Entries taken from a collection
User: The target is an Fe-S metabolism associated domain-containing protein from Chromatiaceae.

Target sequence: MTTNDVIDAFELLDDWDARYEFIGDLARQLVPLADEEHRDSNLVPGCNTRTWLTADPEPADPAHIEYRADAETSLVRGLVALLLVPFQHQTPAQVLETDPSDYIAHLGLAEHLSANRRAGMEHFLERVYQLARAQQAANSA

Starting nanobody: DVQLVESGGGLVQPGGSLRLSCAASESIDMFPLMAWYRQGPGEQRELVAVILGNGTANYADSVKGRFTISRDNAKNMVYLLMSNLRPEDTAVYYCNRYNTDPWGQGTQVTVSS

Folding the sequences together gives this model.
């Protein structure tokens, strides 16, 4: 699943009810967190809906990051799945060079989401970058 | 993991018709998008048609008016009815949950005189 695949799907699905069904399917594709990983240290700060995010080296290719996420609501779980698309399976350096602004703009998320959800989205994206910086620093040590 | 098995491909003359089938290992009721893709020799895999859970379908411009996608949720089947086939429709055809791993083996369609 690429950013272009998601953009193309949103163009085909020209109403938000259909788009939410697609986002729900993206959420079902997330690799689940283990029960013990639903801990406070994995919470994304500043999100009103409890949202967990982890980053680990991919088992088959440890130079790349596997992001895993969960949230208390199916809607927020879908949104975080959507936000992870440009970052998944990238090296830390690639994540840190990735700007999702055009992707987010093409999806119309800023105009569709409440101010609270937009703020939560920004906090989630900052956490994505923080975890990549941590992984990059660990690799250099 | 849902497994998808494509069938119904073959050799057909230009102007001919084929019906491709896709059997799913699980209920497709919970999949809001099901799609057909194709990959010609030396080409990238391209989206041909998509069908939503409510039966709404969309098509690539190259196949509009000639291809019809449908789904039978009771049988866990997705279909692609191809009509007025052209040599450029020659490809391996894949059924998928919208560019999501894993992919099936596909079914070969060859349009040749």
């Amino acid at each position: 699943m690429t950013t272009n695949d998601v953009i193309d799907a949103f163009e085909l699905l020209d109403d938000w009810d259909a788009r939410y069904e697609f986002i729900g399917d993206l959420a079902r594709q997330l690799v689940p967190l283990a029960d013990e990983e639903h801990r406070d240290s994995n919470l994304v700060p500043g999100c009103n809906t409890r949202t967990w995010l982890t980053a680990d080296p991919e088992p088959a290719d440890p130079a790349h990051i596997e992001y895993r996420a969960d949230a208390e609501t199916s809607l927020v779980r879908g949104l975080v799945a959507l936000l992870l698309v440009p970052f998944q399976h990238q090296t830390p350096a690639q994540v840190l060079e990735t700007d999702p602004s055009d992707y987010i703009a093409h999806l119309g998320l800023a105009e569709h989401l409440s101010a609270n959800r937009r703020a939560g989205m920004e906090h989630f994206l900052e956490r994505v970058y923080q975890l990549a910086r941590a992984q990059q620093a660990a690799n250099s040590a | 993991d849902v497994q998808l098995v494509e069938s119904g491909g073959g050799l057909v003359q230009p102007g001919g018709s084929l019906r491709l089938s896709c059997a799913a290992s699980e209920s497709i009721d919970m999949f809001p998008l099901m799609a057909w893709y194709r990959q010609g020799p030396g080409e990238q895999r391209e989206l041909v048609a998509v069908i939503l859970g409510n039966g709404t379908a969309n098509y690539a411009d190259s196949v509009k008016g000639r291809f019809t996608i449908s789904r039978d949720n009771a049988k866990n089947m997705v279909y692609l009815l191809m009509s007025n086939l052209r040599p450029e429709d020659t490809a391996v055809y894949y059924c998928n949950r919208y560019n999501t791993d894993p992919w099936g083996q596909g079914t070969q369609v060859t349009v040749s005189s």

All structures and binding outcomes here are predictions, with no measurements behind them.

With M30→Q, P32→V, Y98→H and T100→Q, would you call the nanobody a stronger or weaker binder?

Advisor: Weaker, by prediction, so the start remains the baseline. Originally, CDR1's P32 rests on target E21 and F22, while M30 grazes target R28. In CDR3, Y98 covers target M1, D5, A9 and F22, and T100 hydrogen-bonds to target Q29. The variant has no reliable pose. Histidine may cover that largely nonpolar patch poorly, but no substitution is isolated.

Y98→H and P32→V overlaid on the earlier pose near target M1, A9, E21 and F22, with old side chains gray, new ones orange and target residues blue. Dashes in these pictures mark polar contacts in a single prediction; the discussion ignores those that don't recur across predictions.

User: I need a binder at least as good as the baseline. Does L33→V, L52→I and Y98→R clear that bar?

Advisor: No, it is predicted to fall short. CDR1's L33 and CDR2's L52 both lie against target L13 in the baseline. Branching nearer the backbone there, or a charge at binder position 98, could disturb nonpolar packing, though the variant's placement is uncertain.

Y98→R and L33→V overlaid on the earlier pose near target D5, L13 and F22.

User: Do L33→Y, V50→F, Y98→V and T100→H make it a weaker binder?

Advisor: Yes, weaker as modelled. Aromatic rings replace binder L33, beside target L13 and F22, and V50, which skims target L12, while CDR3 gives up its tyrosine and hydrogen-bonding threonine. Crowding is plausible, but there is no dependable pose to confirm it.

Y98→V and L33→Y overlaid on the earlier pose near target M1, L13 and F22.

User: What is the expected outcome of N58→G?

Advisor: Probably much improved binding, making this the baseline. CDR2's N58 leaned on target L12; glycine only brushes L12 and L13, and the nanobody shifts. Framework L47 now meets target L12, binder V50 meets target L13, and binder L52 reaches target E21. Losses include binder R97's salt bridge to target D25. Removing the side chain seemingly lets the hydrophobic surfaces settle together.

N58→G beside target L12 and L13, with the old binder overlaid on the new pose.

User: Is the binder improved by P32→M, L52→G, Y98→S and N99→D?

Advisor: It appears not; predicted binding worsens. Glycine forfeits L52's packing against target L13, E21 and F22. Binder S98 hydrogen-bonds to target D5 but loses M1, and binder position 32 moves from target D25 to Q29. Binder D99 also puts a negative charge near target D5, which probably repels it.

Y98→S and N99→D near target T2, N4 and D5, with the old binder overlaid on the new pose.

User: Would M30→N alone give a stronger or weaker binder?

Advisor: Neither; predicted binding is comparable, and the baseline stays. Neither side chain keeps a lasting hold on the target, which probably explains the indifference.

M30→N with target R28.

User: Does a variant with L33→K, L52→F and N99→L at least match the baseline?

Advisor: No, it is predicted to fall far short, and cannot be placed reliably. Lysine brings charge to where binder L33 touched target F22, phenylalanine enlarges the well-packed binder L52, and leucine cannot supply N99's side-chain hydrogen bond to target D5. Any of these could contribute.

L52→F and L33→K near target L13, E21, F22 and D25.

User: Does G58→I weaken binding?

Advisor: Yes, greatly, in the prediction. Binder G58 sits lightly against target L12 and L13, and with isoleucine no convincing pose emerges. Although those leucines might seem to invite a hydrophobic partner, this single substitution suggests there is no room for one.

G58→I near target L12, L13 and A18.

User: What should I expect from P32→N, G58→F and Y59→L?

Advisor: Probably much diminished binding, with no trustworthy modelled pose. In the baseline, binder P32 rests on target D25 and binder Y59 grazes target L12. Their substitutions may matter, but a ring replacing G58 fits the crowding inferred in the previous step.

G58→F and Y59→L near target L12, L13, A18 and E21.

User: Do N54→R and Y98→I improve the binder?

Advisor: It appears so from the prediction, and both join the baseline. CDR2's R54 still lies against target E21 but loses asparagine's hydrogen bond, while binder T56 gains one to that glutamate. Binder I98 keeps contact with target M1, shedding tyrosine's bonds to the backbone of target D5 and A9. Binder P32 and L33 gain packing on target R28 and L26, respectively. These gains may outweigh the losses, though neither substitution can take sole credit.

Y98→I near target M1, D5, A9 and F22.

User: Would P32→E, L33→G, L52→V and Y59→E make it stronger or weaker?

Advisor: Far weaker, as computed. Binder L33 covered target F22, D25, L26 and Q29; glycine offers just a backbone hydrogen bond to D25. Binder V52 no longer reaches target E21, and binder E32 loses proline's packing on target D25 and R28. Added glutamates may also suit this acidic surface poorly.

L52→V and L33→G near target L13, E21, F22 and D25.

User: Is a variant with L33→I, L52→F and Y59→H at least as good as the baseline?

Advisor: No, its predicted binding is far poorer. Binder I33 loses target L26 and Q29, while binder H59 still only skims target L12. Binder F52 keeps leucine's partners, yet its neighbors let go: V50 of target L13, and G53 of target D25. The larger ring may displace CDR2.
...
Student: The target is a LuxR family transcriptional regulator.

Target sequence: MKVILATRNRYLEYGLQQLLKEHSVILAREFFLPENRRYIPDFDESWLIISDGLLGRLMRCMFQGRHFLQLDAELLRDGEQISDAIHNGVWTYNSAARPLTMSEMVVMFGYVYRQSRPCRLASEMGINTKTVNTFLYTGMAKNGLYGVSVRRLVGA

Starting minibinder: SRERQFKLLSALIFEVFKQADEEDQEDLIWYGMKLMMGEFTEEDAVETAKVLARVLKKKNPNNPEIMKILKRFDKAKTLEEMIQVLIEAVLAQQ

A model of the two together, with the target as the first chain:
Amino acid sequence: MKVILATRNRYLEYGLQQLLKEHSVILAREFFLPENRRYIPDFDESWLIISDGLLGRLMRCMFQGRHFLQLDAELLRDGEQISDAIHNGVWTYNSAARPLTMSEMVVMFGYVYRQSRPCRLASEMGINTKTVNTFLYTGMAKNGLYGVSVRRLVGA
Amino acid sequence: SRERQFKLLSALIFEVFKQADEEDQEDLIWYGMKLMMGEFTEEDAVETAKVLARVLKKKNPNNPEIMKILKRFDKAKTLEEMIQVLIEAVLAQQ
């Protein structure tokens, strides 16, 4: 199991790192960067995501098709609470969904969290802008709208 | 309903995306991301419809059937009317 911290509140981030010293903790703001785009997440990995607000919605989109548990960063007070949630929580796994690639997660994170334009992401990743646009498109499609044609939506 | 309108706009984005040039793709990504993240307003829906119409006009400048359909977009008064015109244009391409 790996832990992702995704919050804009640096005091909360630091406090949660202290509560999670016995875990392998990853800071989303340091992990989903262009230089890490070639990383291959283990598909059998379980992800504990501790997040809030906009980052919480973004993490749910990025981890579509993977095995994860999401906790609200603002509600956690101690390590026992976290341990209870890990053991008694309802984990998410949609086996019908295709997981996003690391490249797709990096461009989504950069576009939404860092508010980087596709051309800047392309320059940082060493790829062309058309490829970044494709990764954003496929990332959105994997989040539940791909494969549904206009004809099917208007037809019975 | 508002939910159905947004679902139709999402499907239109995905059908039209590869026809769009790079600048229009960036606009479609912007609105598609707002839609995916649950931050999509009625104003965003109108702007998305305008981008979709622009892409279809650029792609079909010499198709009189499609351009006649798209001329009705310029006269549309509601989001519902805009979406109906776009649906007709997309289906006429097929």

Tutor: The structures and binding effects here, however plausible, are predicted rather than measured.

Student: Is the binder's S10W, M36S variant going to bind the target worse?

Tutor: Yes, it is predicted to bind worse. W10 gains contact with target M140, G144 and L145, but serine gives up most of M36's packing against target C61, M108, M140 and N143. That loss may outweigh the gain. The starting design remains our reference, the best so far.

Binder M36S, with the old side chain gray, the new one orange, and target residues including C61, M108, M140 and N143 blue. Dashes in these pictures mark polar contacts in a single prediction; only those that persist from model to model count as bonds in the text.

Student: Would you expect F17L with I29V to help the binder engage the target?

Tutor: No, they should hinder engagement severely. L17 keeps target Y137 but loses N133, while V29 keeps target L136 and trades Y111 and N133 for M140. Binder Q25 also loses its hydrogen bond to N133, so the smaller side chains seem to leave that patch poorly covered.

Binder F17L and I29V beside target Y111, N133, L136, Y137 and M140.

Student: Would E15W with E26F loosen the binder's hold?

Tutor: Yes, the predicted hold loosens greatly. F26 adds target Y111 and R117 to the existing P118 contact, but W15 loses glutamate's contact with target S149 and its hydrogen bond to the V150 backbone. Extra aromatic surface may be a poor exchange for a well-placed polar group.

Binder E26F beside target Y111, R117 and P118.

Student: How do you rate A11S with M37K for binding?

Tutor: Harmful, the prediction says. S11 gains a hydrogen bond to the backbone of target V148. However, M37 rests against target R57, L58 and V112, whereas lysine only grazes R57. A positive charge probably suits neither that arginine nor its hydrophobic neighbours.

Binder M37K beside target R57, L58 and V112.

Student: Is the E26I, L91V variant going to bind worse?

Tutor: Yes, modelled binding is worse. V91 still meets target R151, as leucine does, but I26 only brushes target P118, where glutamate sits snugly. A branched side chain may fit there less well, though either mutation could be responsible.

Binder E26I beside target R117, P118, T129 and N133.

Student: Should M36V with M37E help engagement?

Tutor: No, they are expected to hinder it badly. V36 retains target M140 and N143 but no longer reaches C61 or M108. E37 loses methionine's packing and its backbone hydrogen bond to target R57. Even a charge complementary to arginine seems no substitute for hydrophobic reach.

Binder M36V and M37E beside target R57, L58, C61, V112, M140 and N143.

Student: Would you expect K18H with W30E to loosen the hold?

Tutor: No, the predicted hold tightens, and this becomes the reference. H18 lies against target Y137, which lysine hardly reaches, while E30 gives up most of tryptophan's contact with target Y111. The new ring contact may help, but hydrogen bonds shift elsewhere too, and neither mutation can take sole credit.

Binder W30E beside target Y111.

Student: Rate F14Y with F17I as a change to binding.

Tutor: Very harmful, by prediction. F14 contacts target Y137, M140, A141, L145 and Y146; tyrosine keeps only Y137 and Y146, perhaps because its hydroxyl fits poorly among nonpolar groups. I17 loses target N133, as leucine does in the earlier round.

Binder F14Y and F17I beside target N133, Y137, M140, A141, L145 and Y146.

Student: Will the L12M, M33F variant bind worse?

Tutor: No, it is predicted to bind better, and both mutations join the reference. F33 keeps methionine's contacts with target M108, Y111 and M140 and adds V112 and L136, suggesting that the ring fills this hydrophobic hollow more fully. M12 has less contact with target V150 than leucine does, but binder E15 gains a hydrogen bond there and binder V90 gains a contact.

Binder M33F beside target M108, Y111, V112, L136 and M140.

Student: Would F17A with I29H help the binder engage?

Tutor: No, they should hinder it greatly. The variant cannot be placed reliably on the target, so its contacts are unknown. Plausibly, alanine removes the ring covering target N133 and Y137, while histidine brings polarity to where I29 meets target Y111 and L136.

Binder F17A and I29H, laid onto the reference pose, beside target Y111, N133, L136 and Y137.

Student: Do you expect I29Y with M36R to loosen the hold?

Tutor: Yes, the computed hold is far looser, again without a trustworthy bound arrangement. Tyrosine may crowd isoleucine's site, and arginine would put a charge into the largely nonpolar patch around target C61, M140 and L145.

» AIM OF THE TASK: Copy out all the lines of the records that include "arginine".

» RESPONSE TO THE TASK:
Tutor: Harmful, the prediction says. S11 gains a hydrogen bond to the backbone of target V148. However, M37 rests against target R57, L58 and V112, whereas lysine only grazes R57. A positive charge probably suits neither that arginine nor its hydrophobic neighbours.
Tutor: No, they are expected to hinder it badly. V36 retains target M140 and N143 but no longer reaches C61 or M108. E37 loses methionine's packing and its backbone hydrogen bond to target R57. Even a charge complementary to arginine seems no substitute for hydrophobic reach.
Tutor: Yes, the computed hold is far looser, again without a trustworthy bound arrangement. Tyrosine may crowd isoleucine's site, and arginine would put a charge into the largely nonpolar patch around target C61, M140 and L145.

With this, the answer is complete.